[DATA EXCERPTS — start]

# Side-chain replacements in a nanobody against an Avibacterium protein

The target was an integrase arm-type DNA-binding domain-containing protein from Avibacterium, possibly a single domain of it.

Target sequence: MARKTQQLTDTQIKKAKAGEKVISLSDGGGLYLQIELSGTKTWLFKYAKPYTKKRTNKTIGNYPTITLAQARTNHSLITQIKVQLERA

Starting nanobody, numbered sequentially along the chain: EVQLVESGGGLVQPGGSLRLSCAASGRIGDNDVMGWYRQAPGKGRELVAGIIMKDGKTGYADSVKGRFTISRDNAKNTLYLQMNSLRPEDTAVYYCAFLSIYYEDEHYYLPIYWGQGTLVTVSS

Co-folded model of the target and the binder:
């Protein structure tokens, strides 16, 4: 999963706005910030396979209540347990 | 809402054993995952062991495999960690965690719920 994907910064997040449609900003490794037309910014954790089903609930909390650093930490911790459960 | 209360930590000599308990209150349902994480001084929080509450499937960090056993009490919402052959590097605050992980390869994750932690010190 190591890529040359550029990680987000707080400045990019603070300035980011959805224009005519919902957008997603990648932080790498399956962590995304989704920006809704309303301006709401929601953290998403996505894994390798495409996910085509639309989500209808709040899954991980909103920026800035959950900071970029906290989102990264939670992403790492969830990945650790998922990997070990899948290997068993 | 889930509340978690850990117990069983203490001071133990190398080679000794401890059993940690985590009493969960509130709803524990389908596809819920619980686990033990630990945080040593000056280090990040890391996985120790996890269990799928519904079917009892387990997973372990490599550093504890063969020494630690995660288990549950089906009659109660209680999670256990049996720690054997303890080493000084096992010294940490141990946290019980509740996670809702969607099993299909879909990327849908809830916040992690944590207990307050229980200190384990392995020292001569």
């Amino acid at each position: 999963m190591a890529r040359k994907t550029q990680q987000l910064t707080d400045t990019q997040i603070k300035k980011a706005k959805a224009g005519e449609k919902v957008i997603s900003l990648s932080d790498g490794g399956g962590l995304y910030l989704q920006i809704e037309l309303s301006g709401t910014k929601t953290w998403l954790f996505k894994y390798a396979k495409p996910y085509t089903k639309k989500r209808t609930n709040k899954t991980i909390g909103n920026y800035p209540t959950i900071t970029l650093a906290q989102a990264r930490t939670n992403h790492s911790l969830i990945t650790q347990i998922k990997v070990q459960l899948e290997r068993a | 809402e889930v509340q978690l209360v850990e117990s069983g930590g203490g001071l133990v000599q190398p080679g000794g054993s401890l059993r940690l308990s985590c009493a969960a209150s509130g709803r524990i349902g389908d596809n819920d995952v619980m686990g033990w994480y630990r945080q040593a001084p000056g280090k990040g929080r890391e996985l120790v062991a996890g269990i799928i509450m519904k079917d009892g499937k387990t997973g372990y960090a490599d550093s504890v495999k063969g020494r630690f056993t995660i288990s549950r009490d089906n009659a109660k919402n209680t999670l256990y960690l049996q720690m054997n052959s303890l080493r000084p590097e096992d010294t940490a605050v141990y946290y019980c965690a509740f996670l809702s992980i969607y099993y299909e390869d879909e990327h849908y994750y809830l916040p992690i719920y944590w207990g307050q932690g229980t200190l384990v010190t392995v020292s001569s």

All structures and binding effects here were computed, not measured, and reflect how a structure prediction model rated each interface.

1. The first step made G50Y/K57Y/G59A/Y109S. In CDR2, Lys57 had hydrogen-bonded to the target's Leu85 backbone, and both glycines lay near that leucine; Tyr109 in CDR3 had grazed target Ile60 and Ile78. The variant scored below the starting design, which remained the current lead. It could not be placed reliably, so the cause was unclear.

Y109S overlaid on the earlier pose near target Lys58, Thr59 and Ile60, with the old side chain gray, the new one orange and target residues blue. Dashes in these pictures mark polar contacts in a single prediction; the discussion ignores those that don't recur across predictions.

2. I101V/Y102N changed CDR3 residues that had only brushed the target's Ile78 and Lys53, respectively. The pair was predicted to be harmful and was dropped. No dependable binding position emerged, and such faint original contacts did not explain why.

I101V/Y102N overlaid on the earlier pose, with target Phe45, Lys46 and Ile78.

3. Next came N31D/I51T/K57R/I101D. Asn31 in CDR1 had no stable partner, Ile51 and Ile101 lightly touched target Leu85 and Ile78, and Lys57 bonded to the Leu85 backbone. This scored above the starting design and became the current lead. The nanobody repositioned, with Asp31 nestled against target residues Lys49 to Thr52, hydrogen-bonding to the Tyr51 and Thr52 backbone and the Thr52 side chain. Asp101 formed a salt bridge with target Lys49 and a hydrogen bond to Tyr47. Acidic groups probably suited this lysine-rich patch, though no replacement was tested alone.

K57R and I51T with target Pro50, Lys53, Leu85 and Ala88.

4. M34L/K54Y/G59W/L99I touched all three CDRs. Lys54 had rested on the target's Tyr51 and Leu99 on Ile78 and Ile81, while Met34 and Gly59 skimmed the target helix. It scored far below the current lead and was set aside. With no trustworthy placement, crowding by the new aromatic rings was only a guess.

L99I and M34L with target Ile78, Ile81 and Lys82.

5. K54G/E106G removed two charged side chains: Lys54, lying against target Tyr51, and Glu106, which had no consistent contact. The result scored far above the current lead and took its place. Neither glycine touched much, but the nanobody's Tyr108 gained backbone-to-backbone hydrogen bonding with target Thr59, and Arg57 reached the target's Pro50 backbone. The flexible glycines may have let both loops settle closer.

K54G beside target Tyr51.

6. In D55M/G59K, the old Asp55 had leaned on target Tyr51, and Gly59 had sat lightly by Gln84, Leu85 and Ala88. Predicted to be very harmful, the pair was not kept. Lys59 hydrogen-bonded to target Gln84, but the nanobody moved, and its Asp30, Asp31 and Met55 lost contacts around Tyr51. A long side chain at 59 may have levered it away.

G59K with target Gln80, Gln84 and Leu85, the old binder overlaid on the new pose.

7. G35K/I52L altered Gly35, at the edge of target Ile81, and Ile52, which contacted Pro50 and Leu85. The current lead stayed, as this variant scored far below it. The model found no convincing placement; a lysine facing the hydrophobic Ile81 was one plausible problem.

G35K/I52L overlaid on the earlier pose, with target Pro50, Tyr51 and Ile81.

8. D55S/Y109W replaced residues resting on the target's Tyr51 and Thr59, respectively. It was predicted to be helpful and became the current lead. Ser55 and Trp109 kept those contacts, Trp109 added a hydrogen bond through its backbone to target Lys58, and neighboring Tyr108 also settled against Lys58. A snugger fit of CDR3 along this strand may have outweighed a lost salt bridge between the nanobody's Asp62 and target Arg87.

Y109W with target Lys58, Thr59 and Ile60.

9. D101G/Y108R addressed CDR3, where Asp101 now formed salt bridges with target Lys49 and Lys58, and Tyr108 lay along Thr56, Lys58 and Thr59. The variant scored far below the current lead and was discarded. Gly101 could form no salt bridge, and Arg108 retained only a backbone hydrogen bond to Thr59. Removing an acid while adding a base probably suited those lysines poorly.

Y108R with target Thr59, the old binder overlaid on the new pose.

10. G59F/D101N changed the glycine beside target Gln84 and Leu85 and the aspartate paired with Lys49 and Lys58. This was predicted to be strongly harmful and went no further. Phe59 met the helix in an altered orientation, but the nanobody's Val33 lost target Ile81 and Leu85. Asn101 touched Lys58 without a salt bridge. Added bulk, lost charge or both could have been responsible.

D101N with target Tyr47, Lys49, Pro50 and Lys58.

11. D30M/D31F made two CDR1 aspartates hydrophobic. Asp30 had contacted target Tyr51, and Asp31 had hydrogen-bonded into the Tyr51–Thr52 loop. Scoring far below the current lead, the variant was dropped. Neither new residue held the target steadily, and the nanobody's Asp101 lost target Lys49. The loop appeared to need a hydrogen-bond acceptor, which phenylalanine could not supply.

[DATA EXCERPTS — finish]
[DATA EXCERPTS — start]

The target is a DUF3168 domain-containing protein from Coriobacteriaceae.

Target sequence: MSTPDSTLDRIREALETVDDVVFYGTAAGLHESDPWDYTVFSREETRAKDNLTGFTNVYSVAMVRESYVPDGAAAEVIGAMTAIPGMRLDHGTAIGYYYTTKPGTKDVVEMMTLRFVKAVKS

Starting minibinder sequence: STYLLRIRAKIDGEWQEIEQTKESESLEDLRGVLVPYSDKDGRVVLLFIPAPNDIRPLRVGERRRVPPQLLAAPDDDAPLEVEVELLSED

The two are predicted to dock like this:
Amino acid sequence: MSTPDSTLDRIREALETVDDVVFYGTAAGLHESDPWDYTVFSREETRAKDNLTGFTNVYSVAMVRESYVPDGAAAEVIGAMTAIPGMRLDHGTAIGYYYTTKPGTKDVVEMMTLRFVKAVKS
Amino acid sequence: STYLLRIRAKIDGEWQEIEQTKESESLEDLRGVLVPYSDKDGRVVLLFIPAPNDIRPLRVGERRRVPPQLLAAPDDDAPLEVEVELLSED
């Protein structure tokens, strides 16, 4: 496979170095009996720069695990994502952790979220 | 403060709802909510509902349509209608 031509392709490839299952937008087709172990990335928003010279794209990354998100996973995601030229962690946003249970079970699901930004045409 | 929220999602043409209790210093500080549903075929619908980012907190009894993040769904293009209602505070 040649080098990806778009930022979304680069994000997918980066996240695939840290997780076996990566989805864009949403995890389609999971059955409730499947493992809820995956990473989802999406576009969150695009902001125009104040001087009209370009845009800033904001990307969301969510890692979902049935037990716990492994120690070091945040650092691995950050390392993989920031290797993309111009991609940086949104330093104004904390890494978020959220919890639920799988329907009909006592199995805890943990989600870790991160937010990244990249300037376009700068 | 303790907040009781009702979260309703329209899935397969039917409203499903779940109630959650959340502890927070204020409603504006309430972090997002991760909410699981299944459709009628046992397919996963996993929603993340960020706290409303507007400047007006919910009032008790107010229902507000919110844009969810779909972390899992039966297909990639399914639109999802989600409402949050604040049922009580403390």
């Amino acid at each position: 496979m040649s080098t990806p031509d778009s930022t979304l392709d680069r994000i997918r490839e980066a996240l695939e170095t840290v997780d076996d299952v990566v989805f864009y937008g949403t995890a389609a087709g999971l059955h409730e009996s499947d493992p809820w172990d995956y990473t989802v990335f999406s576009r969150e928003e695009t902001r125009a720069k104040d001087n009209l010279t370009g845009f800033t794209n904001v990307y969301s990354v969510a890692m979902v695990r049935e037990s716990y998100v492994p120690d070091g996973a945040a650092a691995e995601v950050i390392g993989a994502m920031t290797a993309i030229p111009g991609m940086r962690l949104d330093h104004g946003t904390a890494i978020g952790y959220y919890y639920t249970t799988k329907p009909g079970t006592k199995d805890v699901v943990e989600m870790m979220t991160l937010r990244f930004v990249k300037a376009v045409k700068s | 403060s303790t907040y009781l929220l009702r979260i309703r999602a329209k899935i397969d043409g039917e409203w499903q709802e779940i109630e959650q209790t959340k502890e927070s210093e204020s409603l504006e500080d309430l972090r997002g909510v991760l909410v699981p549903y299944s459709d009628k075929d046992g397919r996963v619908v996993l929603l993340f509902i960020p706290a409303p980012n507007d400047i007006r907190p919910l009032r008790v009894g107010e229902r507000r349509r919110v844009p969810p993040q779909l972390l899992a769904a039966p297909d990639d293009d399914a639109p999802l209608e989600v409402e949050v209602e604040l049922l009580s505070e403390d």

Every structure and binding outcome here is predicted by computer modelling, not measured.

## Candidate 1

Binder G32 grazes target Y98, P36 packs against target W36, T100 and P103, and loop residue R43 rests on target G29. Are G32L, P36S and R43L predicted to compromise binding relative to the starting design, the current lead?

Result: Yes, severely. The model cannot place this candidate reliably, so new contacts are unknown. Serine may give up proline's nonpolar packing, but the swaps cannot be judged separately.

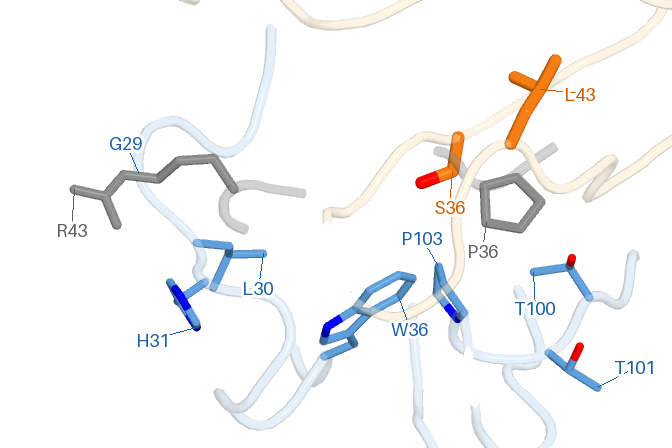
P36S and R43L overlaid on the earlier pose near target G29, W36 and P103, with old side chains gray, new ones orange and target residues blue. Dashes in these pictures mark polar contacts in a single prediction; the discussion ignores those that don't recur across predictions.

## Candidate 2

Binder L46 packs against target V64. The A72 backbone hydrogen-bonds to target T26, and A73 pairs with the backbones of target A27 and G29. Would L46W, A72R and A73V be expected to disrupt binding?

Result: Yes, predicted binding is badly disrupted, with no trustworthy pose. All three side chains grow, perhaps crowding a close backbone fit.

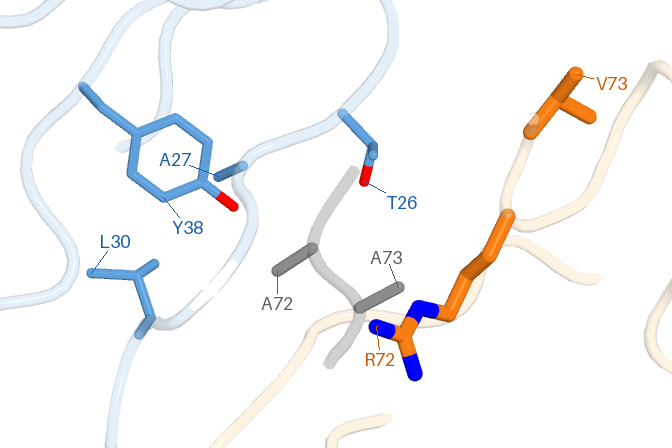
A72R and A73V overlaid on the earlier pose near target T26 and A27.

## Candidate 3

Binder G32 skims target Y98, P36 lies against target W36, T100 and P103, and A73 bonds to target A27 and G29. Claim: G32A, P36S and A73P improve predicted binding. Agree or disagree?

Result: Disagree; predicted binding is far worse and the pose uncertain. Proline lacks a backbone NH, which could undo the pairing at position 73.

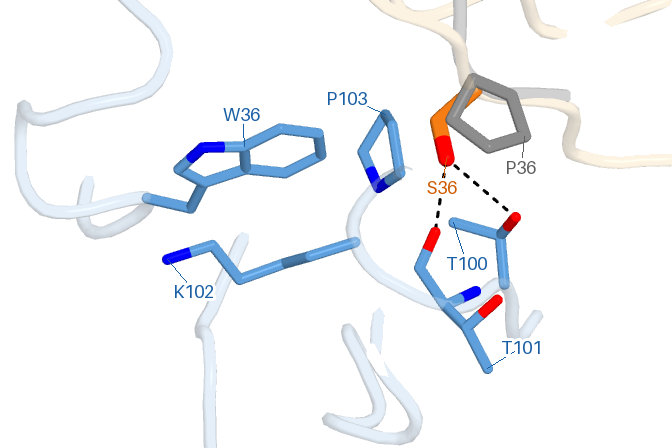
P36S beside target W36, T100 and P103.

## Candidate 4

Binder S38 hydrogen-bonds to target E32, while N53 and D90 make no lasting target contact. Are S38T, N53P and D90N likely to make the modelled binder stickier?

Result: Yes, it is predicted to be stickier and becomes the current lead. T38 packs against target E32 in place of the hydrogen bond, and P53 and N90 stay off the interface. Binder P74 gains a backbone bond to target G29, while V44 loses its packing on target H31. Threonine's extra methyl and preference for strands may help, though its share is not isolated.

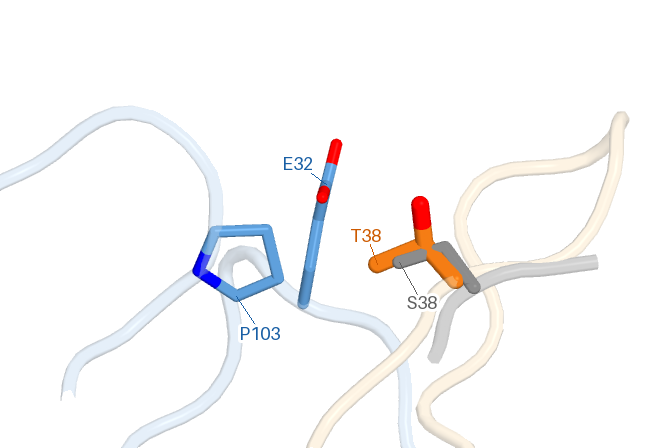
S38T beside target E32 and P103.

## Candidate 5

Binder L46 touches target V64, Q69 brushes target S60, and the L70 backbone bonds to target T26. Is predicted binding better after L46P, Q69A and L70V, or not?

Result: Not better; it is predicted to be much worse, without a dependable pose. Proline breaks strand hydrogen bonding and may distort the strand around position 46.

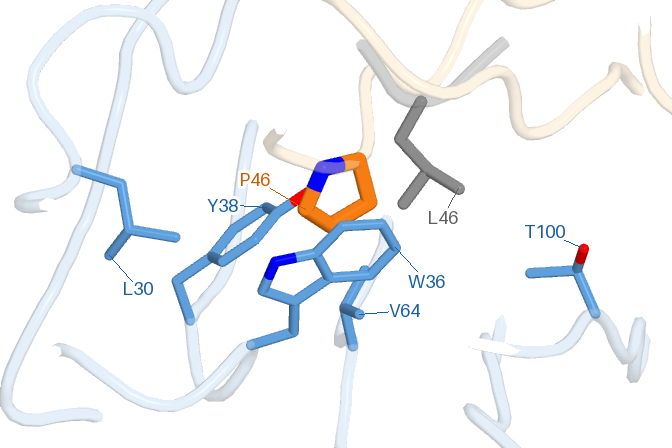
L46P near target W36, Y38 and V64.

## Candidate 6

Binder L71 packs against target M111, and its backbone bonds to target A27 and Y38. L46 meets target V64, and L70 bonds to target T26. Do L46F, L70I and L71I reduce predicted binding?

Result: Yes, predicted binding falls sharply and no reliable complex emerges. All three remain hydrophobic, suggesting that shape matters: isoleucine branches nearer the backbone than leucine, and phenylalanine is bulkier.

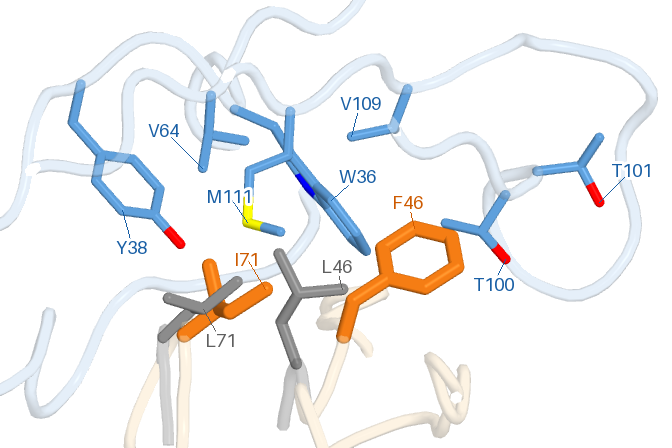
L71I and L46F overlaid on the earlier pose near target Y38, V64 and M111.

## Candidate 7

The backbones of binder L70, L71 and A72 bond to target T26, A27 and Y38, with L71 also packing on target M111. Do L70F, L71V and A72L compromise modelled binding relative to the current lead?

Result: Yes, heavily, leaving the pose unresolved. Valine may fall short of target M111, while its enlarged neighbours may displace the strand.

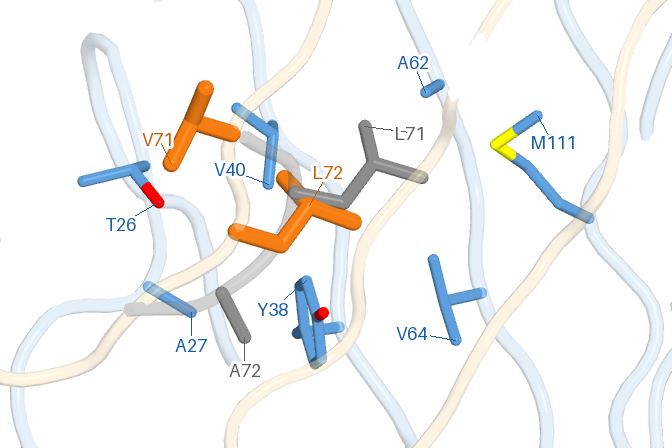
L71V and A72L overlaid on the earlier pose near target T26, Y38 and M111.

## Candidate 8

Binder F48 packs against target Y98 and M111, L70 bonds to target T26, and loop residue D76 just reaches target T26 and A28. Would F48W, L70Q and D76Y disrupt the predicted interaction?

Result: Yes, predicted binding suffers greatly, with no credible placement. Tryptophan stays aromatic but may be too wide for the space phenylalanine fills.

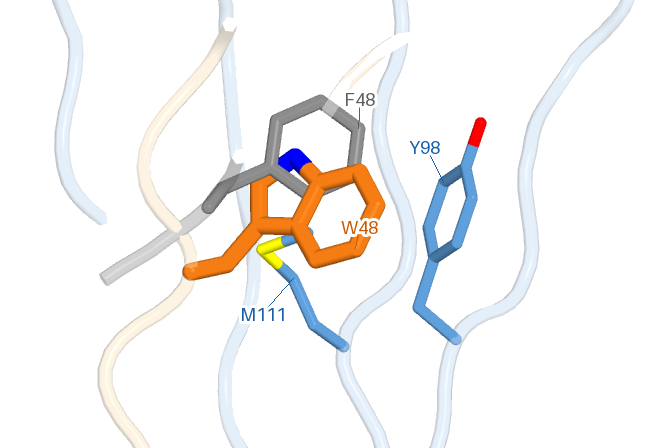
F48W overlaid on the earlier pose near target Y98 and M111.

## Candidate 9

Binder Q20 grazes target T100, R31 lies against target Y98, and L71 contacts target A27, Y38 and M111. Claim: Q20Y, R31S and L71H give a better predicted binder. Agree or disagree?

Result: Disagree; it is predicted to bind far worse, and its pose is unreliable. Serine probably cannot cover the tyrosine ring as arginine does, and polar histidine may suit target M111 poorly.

[DATA EXCERPTS — finish]

## REQUIRED ACTION
An exact copy of the lines above, from the one containing "10. G59F/D101N changed" through the one containing "D101N with target", is the whole of the answer.

## TASK SOLUTION
10. G59F/D101N changed the glycine beside target Gln84 and Leu85 and the aspartate paired with Lys49 and Lys58. This was predicted to be strongly harmful and went no further. Phe59 met the helix in an altered orientation, but the nanobody's Val33 lost target Ile81 and Leu85. Asn101 touched Lys58 without a salt bridge. Added bulk, lost charge or both could have been responsible.

D101N with target Tyr47, Lys49, Pro50 and Lys58.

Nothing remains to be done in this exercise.